學校教育的重要職能之一是完成個體的社會化。學校要通過專門的教育活動給生活在其中的個體不斷賦予社會角色意義,使其養成相應的組織意識與規范意識。這使學校教育作為一種制度性規定具有一定的強制性,這是合理的,也是必要的。如果讓每個人自由自在而不受任何壓抑或約束地生活,讓每個人充分張揚自我而沒有遵守規范和制度的顧慮,學校教育只會陷入混亂、無序的失控狀態。對個人來說,學校教育生活的開始,也是其生活多樣化、復雜化,受群體生活制度約束的開始。學校教育生活作為個體成長過程中完整生活最重要的組成部分,蘊含著豐富的德育價值,是影響其德性發展極其重要的方面,在個體的成長過程中具有重要意義。在傳統的教育觀念看來,學校教育中的制度生活不僅能夠實現集體的統一性、穩定感和秩序感,而且可以教會個體在集體中有規律地生活,遵守規范并養成良好的行為習慣與意識,與群體生活要求的社會角色保持一致,對于學校教育和個體成長是必要且有積極意義的。

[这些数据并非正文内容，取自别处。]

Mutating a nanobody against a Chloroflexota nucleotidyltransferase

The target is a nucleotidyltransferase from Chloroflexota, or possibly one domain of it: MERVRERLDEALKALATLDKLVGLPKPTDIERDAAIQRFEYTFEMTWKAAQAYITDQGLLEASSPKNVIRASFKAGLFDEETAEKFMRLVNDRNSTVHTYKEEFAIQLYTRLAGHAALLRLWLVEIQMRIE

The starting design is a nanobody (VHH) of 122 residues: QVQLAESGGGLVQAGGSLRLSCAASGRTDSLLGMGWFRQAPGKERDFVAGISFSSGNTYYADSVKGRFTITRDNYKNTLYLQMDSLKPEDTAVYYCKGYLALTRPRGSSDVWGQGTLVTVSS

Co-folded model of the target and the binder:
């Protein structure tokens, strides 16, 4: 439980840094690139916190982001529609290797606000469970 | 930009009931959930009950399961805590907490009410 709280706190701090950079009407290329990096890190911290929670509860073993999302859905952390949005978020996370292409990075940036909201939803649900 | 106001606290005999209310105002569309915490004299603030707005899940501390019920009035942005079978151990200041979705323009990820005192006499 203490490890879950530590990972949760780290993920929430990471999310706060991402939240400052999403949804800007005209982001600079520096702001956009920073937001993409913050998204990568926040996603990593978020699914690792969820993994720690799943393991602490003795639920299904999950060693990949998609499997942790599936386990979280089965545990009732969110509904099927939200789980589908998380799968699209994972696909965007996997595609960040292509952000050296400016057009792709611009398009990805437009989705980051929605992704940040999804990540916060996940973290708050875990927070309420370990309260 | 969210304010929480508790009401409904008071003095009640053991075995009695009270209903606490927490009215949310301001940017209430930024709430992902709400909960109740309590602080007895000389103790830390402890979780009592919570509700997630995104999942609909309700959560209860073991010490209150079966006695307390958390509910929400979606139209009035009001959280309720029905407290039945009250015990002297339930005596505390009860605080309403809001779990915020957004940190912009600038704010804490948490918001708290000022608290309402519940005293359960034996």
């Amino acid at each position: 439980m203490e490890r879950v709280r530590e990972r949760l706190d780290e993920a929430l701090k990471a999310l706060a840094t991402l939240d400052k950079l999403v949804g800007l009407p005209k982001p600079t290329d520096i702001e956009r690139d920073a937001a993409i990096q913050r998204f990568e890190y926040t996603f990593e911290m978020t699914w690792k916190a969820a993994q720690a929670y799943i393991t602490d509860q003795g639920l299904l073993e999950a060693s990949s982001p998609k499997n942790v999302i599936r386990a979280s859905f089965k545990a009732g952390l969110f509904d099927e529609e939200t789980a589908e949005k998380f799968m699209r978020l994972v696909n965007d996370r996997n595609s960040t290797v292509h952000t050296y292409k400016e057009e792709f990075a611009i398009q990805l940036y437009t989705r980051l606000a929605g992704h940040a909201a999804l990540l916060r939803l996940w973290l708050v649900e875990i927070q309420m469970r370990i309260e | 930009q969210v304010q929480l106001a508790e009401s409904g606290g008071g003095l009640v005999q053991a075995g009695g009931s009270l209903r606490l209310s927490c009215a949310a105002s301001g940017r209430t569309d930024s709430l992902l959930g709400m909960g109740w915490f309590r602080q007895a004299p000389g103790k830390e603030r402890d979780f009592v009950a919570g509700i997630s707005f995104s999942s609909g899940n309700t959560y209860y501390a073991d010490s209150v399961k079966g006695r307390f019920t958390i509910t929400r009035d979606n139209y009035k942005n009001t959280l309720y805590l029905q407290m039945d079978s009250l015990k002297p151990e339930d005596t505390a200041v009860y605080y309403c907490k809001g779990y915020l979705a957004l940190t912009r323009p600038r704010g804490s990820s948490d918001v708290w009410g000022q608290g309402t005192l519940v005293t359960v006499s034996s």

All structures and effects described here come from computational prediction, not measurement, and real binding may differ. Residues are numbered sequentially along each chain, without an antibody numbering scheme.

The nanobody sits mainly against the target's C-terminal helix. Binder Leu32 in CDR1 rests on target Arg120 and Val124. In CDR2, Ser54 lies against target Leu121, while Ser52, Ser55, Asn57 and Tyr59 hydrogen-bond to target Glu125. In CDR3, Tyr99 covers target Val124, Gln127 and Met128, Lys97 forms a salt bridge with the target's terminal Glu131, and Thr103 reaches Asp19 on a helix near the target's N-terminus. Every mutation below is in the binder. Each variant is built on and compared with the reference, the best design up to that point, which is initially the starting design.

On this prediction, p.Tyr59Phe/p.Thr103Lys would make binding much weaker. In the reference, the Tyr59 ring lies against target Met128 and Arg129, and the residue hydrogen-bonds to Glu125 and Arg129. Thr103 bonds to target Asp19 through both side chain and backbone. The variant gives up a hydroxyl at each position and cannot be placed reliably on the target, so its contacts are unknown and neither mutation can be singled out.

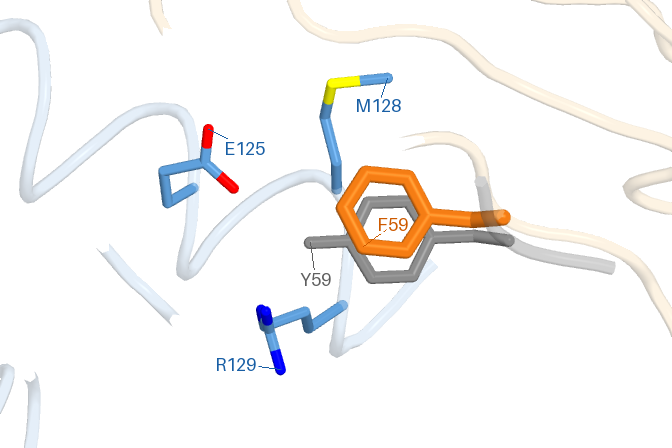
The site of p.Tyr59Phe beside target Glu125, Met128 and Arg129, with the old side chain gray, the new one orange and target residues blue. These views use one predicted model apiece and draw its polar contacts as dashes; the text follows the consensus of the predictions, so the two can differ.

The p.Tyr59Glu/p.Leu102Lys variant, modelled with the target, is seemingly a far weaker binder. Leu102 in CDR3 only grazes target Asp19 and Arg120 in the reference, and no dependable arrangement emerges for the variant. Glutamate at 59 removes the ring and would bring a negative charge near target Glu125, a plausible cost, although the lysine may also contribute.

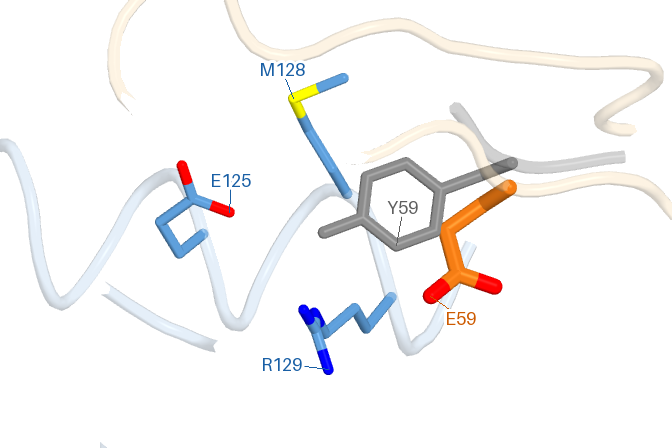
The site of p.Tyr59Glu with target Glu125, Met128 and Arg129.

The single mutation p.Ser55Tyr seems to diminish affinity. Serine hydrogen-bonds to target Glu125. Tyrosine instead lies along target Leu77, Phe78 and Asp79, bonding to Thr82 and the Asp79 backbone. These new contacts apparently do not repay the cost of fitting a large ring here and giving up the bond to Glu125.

但這種必要性決不意味著我們可以無限制地突出學校組織的規范性與強制性,決不意味著學校教育生活是一種制度化的生活。制度化生活過多地強調了規范性、約束性與制度化,某種程度上取消了個人生活的自主性。在制度化學校生活中,制度表現為一種強制性的權力,用福柯的話說,這種權力無所不在,如毛細血管一樣布滿任何角落,是一種小心謹慎、細致入微的管理生命的權力,即權力的“毛細化”。“假如生活是被安排和決定的,或者說個人的生活不是自主的,那么,根本無所謂什么生活目的,……因為一旦生活受制于或者隸屬于某種目的或體系,……那種生活已不是生活,而只是順從強迫約束的生存,已失去生活主體精神價值的內涵,也失去了生活的原則性。”[10]可以說,學校在努力構建井然有序的制度化學校生活的同時,也加強了對人異化的可能。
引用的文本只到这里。